■ **INFORMATION GIVEN**:
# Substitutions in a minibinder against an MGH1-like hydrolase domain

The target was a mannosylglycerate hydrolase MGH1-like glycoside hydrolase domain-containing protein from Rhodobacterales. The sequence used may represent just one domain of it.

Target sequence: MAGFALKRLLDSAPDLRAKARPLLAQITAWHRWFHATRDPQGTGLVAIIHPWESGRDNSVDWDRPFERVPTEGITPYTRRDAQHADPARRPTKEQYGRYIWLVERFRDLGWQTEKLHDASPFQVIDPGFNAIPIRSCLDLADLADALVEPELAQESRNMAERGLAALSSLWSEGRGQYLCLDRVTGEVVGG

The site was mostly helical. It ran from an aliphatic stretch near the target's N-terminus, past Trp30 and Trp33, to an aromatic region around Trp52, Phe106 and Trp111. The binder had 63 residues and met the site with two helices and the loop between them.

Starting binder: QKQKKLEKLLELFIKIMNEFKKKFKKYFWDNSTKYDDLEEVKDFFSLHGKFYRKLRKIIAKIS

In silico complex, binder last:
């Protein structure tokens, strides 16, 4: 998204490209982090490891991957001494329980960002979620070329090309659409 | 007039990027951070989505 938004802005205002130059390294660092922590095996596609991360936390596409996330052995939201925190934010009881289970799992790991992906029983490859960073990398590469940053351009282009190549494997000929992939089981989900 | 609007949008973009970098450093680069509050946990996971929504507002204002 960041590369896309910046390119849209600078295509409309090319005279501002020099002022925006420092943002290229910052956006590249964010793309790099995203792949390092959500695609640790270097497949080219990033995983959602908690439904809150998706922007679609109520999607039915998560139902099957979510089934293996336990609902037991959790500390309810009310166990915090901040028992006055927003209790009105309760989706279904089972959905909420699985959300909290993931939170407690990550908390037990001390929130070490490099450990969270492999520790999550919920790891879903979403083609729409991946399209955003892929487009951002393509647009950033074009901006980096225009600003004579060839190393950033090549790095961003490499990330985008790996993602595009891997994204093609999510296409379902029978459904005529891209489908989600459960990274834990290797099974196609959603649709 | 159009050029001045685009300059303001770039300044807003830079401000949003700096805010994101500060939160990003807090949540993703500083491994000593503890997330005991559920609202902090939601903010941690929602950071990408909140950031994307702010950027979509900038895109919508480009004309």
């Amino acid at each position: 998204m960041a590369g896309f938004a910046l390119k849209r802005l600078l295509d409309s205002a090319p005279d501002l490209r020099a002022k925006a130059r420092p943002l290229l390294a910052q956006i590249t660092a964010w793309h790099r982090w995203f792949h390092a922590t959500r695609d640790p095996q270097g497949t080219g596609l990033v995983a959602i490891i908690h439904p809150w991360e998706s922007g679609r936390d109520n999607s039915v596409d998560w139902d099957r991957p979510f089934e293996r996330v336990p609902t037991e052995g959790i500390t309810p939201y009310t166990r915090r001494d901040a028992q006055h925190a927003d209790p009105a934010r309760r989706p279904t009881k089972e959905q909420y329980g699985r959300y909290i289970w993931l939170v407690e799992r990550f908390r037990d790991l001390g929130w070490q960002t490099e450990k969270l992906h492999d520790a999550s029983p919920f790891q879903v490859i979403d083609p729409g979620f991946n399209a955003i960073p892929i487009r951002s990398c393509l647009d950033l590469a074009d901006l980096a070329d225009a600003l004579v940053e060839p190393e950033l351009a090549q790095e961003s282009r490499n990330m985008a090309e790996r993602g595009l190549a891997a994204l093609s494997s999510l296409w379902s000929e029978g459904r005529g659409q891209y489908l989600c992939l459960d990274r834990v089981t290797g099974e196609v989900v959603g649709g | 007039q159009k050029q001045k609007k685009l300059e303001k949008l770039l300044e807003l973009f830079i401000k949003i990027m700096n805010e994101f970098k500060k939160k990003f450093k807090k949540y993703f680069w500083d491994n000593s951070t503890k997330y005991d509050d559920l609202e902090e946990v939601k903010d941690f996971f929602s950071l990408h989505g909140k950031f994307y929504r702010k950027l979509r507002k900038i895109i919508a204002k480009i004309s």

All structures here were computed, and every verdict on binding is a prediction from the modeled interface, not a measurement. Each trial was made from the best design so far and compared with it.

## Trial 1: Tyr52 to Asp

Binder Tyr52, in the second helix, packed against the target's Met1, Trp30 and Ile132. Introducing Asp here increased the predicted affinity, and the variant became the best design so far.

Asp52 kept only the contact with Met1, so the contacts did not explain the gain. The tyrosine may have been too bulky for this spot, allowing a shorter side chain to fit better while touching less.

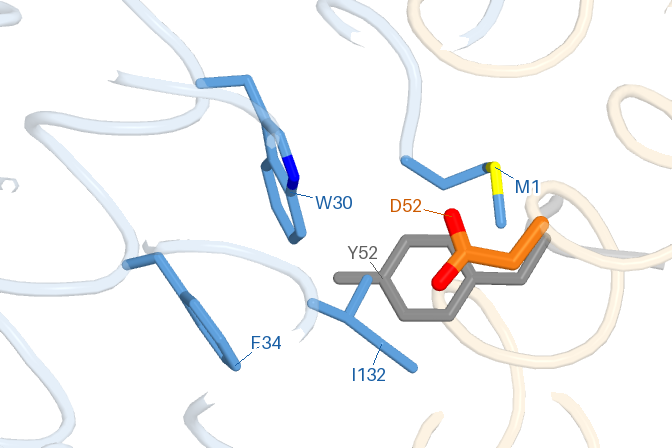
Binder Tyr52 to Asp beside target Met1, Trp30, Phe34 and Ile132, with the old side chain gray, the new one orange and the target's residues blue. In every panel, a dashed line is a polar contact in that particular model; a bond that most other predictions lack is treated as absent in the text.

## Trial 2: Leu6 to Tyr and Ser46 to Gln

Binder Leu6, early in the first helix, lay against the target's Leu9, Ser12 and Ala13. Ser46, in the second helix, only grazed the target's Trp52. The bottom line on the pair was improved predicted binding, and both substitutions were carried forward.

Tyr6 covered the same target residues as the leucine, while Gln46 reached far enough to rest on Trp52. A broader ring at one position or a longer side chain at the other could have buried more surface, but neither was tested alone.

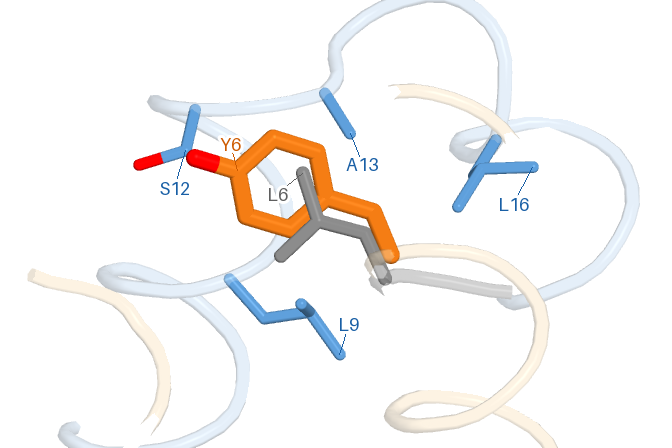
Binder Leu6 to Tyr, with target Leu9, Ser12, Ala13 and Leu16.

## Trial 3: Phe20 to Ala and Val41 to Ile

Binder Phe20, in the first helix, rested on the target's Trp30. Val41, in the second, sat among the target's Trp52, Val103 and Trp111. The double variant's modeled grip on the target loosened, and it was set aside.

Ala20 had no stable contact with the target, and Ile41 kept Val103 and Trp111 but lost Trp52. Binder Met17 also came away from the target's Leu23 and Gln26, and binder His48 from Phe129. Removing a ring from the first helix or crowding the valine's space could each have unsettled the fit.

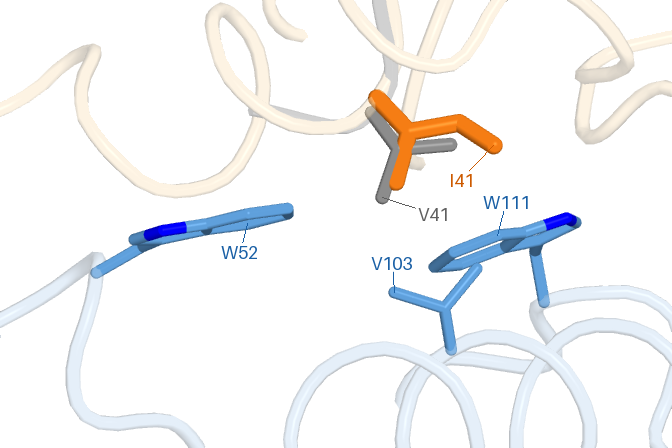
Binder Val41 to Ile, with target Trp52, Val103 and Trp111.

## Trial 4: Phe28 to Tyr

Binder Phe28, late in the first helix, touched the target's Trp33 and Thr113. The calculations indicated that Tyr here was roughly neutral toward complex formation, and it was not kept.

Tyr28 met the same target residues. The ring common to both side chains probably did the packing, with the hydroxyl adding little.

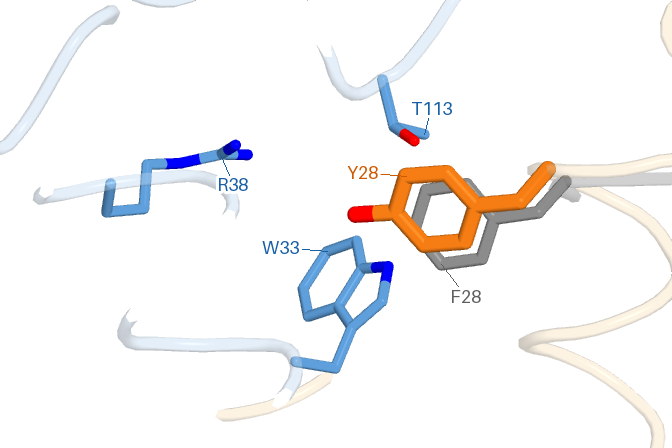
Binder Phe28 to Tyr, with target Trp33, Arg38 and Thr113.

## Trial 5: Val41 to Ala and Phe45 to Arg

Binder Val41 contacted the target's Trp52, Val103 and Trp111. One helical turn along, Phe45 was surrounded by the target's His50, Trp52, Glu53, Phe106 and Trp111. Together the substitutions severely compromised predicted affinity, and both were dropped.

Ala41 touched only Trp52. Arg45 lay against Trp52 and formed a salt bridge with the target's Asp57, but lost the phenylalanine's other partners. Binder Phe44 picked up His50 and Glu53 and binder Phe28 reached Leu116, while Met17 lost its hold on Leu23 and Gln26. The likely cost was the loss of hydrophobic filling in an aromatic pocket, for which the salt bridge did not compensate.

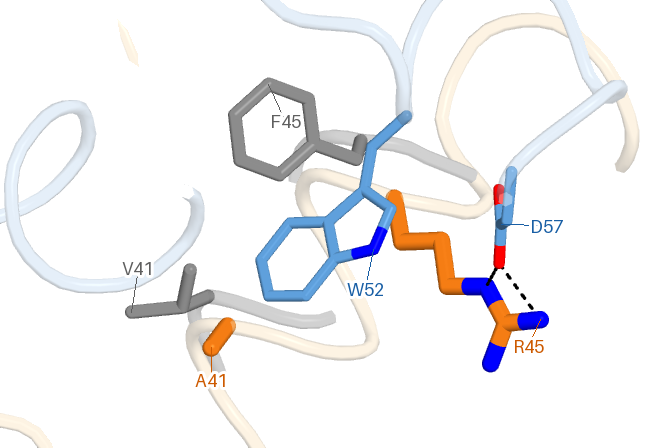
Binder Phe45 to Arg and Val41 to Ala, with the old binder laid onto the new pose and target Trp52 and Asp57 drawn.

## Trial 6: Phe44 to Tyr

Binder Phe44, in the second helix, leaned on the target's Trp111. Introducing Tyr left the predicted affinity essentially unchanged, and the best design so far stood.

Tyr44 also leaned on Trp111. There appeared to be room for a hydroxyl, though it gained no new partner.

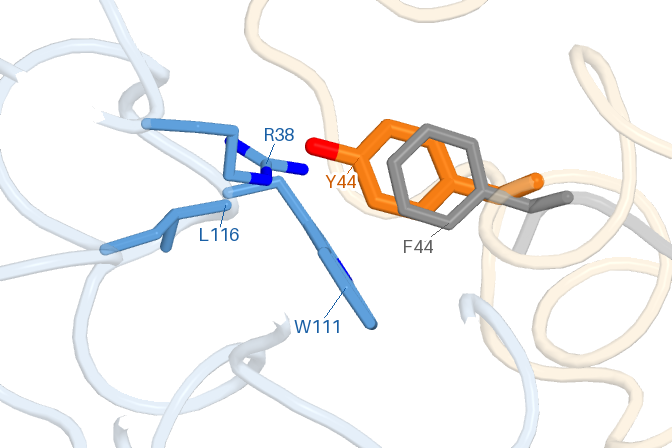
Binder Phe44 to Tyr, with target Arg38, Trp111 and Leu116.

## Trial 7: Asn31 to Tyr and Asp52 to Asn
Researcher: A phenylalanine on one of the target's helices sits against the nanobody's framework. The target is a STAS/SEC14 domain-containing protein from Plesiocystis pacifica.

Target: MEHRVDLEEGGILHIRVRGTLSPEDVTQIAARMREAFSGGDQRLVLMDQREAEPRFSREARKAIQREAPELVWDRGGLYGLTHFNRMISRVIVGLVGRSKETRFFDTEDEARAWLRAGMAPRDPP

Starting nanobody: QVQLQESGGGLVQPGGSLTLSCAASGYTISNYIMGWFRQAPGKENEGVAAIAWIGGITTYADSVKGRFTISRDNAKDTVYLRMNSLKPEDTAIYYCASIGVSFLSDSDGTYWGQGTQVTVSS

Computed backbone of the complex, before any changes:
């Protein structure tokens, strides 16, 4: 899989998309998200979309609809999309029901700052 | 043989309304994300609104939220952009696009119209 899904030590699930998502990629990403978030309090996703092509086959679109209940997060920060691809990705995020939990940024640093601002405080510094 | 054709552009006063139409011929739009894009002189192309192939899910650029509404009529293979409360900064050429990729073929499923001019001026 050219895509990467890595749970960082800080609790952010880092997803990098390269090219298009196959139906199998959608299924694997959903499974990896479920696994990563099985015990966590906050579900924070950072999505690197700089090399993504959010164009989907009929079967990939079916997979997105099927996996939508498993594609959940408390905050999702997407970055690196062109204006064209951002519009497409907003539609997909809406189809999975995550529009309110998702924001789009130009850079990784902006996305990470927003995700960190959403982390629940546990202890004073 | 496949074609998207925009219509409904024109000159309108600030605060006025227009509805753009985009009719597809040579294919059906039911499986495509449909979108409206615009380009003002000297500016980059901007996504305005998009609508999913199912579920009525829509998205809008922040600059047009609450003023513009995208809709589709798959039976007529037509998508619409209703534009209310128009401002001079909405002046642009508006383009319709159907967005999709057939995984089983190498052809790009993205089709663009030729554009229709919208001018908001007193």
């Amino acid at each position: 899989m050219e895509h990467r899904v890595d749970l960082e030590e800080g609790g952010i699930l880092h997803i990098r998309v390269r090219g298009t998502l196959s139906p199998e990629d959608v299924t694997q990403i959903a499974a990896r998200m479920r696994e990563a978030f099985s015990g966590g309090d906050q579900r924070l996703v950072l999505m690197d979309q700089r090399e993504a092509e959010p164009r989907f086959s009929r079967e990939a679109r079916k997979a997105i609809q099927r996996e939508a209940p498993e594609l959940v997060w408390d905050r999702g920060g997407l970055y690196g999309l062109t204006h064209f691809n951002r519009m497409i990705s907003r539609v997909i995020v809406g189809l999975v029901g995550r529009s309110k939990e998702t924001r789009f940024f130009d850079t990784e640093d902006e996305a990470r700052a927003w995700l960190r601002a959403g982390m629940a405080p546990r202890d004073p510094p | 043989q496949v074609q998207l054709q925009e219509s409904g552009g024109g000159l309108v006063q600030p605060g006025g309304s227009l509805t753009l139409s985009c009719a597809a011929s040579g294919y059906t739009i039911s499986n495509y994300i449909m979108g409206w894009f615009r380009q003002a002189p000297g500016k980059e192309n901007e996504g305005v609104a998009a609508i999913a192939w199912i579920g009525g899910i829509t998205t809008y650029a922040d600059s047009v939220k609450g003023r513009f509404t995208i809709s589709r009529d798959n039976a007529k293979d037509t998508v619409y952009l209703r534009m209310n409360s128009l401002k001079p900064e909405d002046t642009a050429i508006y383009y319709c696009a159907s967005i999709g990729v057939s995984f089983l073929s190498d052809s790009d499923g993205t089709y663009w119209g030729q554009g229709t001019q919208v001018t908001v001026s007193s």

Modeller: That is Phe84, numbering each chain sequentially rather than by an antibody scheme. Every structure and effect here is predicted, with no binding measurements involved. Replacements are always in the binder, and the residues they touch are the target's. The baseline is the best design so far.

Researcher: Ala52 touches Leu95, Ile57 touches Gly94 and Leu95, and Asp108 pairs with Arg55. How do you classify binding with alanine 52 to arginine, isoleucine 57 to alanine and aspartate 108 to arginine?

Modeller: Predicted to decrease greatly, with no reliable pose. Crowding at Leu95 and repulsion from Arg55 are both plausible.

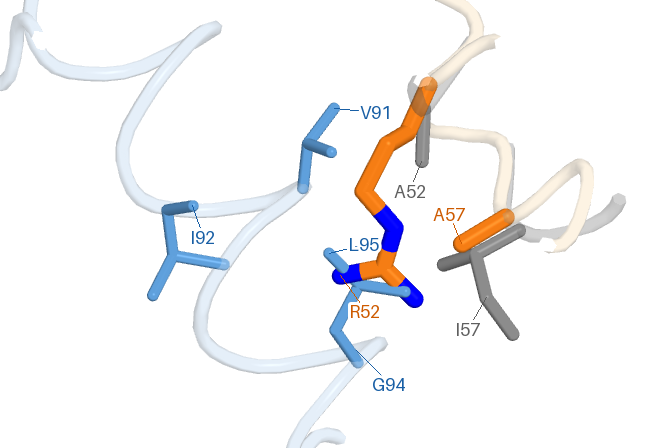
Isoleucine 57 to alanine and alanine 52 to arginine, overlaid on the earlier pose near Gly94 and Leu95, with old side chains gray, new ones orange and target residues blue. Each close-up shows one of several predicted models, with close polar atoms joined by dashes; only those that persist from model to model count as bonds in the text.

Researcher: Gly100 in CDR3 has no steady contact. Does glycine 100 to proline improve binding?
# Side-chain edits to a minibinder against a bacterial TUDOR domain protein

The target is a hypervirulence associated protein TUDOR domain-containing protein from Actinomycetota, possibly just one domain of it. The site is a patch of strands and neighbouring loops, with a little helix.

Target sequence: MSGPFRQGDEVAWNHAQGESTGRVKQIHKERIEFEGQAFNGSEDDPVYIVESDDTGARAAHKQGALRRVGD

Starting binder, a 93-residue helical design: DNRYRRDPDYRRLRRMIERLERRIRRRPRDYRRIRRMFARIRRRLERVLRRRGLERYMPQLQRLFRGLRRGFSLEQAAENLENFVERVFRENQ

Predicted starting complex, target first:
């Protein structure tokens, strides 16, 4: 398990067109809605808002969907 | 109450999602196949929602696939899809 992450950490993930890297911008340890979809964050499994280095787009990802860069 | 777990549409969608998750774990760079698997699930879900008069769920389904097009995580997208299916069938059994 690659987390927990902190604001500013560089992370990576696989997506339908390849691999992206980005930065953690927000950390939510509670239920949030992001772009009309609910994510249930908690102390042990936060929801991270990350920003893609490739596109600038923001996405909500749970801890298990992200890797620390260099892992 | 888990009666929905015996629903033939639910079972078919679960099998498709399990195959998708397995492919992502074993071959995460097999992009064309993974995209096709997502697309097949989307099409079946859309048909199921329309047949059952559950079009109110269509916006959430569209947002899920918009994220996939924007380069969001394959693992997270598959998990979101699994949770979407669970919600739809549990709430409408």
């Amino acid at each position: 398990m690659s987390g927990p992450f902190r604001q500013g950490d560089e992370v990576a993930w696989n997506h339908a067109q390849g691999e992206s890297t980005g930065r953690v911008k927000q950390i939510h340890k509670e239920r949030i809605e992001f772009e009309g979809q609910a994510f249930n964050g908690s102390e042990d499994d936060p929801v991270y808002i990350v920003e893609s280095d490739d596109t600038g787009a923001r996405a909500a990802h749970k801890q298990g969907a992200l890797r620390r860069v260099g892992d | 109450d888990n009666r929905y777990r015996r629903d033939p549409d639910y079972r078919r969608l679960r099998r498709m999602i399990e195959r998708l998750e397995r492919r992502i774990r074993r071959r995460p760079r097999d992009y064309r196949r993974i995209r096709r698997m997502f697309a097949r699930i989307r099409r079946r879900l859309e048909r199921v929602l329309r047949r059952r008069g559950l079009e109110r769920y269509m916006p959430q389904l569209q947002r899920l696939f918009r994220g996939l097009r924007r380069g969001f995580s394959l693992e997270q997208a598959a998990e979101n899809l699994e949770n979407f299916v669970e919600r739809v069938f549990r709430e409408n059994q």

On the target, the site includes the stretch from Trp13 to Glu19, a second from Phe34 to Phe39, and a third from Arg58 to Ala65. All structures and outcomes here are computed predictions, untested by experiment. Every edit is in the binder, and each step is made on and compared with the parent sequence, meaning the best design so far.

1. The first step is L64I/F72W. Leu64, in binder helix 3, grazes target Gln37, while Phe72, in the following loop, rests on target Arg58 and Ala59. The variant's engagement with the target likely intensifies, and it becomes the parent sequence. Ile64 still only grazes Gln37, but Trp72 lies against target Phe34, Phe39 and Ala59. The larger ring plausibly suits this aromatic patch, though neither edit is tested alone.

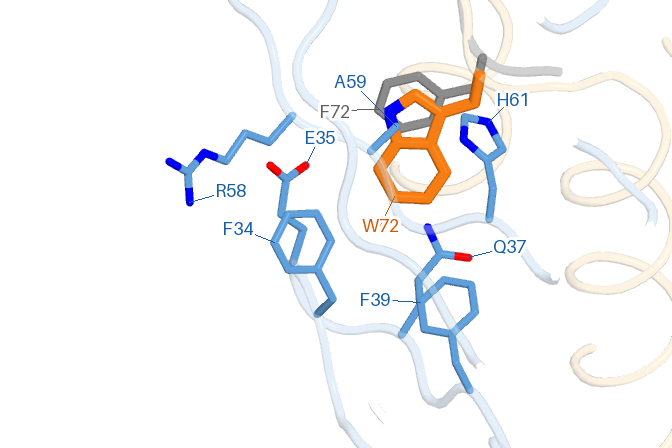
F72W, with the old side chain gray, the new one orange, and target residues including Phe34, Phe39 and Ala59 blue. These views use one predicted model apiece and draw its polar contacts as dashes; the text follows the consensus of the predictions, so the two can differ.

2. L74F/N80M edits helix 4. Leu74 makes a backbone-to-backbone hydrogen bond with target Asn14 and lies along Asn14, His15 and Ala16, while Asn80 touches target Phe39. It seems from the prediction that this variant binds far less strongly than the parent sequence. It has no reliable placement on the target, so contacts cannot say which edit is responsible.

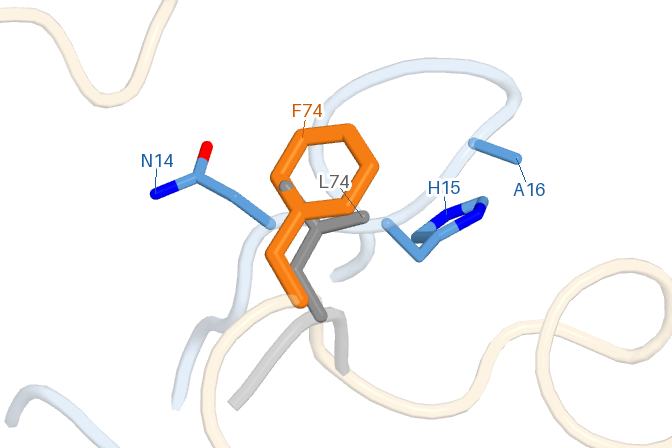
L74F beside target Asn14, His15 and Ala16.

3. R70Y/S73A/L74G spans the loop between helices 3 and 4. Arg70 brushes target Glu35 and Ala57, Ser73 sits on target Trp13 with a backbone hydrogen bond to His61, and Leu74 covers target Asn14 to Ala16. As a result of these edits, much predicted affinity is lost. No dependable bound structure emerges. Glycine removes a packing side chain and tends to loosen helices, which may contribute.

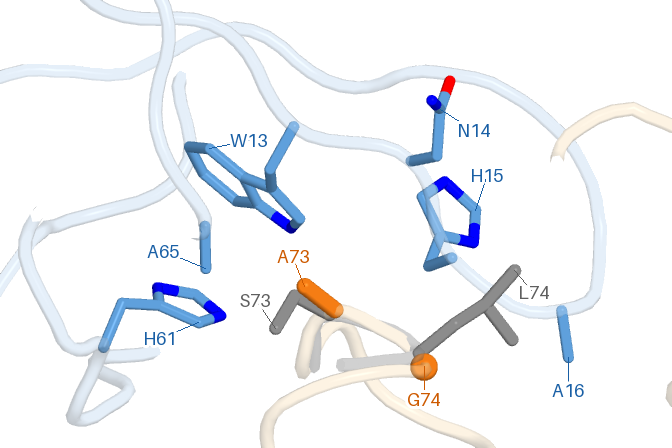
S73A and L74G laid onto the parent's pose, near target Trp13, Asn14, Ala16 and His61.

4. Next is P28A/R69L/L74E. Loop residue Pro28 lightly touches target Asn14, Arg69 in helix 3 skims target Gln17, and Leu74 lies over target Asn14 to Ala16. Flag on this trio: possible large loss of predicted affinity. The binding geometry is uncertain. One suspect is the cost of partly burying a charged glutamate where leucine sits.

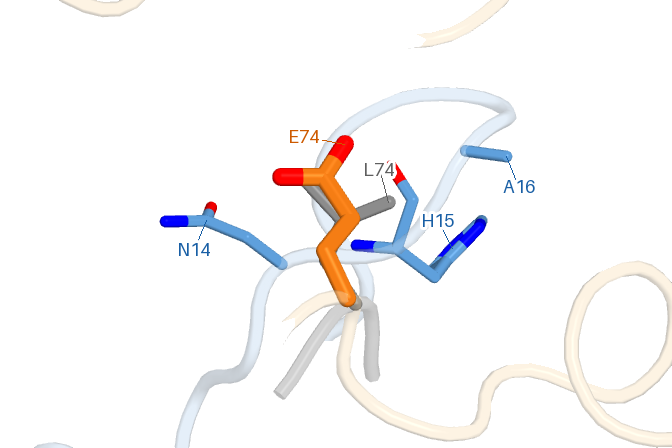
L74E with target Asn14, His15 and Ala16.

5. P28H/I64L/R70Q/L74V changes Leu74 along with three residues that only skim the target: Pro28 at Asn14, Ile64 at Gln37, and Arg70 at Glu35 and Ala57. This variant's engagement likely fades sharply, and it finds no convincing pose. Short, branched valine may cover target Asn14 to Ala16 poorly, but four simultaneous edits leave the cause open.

■ **WHAT TO PRODUCE**: Pull out each line of the records holding the string "structures".

■ **RESULT FOR THIS EXERCISE**:
All structures here were computed, and every verdict on binding is a prediction from the modeled interface, not a measurement. Each trial was made from the best design so far and compared with it.
On the target, the site includes the stretch from Trp13 to Glu19, a second from Phe34 to Phe39, and a third from Arg58 to Ala65. All structures and outcomes here are computed predictions, untested by experiment. Every edit is in the binder, and each step is made on and compared with the parent sequence, meaning the best design so far.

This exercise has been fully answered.